(Extracted material begins)

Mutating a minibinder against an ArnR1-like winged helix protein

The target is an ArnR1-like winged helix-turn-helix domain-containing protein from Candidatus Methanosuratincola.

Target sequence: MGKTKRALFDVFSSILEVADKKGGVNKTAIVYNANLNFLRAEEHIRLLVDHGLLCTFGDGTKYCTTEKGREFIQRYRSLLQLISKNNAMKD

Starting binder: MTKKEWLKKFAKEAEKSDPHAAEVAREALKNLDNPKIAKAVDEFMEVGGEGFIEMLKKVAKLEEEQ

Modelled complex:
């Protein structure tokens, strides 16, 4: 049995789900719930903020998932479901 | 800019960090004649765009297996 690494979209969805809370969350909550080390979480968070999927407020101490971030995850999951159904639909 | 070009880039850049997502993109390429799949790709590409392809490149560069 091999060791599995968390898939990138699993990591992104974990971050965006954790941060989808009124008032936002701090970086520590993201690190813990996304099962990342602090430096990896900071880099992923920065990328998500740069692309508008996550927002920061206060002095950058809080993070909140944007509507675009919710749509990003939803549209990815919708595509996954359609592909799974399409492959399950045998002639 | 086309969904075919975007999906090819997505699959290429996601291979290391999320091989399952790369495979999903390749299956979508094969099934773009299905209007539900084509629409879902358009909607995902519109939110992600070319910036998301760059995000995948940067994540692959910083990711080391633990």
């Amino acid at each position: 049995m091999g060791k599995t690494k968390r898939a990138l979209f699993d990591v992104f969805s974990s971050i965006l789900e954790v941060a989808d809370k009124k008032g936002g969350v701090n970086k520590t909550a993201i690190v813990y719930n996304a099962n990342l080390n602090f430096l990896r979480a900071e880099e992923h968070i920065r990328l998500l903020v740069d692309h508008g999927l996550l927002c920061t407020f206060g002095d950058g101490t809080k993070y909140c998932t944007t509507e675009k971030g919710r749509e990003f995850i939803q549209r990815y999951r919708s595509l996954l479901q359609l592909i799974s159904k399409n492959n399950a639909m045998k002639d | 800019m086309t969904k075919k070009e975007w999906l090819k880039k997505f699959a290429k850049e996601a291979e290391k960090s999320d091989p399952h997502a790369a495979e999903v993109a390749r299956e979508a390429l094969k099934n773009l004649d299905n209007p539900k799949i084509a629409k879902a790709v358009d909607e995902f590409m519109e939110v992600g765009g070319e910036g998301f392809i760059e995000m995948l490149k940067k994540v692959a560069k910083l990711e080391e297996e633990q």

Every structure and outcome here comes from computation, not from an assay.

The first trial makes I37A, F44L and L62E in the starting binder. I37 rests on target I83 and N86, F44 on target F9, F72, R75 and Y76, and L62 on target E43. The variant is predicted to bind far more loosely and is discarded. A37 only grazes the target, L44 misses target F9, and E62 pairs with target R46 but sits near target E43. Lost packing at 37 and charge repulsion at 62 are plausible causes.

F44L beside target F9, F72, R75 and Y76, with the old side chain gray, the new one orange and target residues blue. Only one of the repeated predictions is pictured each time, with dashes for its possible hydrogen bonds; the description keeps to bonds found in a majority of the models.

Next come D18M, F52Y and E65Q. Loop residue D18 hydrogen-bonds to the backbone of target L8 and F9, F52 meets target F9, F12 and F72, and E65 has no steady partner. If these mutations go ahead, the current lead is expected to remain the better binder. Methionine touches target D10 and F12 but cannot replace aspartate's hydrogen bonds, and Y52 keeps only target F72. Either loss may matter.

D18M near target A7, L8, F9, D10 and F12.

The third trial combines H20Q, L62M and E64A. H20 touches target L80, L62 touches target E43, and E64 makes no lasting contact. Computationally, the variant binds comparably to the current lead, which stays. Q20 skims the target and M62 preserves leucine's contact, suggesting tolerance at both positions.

(Extracted material ends)

What to do: The expected answer is an exact copy of the lines above, beginning at the line with "F44L beside target" and ending at the line with "D18M near target A7, L8, F9, D10 and F12.", with both ends in.

Task output:
F44L beside target F9, F72, R75 and Y76, with the old side chain gray, the new one orange and target residues blue. Only one of the repeated predictions is pictured each time, with dashes for its possible hydrogen bonds; the description keeps to bonds found in a majority of the models.

Next come D18M, F52Y and E65Q. Loop residue D18 hydrogen-bonds to the backbone of target L8 and F9, F52 meets target F9, F12 and F72, and E65 has no steady partner. If these mutations go ahead, the current lead is expected to remain the better binder. Methionine touches target D10 and F12 but cannot replace aspartate's hydrogen bonds, and Y52 keeps only target F72. Either loss may matter.

D18M near target A7, L8, F9, D10 and F12.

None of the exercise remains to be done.